• [Available records]:
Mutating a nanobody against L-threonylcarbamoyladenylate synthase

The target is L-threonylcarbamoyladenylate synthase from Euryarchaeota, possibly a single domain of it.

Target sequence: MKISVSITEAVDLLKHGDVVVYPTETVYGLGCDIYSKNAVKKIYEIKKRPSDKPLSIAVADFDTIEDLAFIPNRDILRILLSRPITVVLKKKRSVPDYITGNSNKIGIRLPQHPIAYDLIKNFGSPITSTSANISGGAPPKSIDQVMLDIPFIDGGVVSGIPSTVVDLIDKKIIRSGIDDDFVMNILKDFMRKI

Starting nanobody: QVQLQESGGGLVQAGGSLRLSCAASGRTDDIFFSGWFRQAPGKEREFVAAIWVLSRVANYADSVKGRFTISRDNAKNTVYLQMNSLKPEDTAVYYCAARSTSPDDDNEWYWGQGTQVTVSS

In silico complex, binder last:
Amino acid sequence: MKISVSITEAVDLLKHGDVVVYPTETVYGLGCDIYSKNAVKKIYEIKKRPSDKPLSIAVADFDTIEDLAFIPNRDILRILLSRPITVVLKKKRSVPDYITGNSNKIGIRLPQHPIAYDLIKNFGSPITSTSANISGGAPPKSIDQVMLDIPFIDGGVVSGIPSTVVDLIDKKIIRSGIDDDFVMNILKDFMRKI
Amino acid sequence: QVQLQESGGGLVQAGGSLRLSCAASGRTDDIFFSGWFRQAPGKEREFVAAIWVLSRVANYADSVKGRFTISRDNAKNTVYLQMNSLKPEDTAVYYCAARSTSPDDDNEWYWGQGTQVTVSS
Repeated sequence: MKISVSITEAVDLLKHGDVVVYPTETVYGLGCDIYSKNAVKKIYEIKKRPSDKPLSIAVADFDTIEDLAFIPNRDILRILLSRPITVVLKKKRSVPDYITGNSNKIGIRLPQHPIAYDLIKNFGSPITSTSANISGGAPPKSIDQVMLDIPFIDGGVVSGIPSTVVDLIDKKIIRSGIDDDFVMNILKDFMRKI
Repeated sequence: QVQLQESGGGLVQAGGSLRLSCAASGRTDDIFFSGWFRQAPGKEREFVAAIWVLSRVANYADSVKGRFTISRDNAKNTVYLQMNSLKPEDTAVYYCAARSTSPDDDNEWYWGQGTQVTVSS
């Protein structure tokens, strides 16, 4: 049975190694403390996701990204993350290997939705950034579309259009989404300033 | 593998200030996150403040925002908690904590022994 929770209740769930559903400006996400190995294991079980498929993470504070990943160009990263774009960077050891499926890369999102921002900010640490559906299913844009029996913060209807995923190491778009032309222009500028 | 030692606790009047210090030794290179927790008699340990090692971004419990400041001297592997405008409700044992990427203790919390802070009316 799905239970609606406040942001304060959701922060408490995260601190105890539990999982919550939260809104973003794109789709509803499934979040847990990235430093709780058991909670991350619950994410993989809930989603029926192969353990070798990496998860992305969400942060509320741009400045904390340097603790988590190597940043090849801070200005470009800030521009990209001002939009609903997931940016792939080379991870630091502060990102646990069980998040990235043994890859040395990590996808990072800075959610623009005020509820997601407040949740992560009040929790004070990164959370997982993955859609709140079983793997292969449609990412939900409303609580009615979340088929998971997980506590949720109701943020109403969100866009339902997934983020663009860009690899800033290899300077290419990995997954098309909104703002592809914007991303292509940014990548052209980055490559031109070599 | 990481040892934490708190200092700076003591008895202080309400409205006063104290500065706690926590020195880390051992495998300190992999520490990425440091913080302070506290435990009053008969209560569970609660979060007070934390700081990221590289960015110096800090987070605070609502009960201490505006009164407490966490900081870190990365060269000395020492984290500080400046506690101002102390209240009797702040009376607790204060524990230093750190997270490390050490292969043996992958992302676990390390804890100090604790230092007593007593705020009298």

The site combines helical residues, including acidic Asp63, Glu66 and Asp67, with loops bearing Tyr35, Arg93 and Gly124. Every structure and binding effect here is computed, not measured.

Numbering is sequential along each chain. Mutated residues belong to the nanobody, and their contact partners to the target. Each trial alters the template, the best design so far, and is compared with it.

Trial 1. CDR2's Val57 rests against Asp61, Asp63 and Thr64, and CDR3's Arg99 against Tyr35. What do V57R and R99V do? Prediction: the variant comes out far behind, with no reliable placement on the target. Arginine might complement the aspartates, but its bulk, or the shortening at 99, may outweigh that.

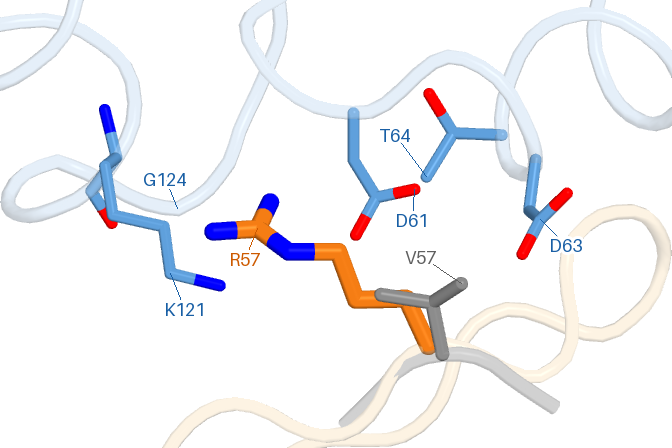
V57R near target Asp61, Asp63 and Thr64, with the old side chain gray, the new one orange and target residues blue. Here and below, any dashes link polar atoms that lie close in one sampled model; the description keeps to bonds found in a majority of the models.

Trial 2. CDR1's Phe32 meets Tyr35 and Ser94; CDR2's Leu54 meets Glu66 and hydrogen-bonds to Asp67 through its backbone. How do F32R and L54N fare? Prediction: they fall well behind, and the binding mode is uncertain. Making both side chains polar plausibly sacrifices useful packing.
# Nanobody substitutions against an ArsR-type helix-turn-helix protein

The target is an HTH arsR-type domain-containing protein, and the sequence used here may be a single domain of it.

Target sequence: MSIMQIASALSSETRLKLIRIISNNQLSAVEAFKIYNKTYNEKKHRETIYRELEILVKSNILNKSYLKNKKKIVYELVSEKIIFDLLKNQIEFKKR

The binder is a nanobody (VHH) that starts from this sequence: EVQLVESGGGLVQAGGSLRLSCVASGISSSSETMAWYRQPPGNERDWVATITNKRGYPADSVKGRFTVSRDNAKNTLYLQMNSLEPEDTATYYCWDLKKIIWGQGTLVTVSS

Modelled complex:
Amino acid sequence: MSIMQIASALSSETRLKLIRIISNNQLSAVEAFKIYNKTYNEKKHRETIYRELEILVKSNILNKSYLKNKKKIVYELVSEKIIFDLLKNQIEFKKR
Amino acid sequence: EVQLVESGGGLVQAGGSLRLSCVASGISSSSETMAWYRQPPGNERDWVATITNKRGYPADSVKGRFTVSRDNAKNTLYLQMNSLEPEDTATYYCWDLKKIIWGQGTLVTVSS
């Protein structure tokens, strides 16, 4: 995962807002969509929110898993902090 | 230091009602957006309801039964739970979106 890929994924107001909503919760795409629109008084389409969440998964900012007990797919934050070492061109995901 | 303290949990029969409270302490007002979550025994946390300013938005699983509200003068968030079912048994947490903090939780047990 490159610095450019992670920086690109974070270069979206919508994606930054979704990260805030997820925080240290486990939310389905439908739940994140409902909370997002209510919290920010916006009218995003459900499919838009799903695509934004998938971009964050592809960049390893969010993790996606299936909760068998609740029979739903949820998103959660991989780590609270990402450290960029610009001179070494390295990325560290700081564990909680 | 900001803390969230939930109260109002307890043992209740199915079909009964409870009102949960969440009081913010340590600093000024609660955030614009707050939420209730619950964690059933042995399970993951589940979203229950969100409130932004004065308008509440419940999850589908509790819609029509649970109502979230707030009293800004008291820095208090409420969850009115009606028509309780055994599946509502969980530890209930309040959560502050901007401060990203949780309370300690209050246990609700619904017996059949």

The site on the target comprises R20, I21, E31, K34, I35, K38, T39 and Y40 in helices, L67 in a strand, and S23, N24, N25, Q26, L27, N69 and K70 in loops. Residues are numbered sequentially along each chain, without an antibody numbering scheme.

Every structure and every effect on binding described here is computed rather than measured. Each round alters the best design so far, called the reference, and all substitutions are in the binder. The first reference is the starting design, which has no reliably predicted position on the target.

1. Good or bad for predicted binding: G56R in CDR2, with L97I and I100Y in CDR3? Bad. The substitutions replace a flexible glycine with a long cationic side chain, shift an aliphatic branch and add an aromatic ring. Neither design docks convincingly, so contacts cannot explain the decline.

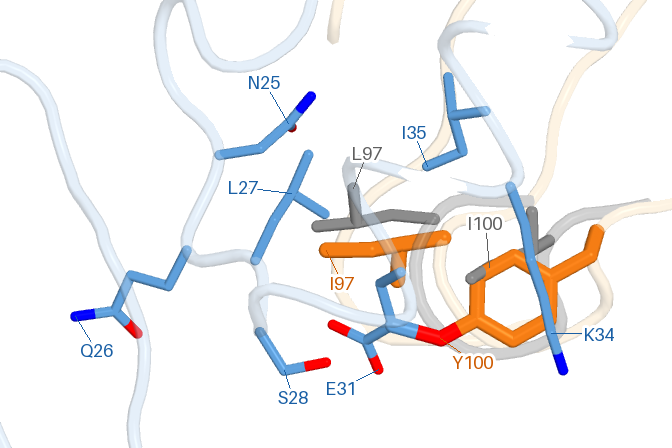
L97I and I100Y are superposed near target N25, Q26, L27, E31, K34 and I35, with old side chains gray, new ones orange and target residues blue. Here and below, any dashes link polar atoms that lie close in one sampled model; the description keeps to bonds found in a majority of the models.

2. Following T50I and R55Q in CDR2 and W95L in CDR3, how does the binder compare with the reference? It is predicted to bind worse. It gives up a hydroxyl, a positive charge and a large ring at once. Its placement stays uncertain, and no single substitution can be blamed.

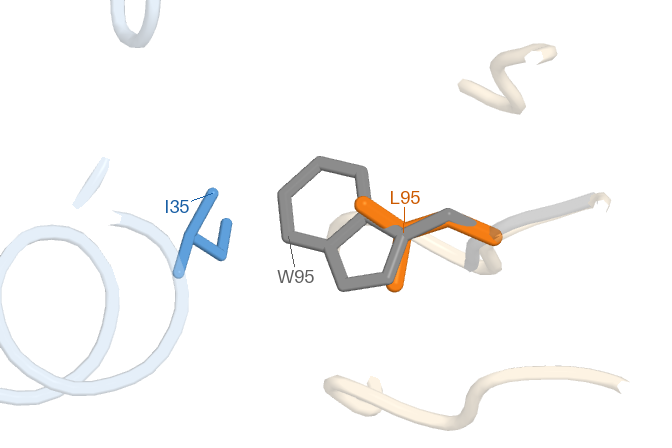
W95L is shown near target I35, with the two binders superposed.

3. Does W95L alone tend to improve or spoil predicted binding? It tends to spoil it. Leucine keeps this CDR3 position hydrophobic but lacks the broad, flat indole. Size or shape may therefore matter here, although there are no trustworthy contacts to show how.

• [Exercise prompt]: Among the entries above, locate the line with "Trial 1. CDR2's" and the line with "V57R near target". Give those two lines and all lines between them again, exactly, leaving out the pictures.

• [Task answer]:
Trial 1. CDR2's Val57 rests against Asp61, Asp63 and Thr64, and CDR3's Arg99 against Tyr35. What do V57R and R99V do? Prediction: the variant comes out far behind, with no reliable placement on the target. Arginine might complement the aspartates, but its bulk, or the shortening at 99, may outweigh that.

V57R near target Asp61, Asp63 and Thr64, with the old side chain gray, the new one orange and target residues blue. Here and below, any dashes link polar atoms that lie close in one sampled model; the description keeps to bonds found in a majority of the models.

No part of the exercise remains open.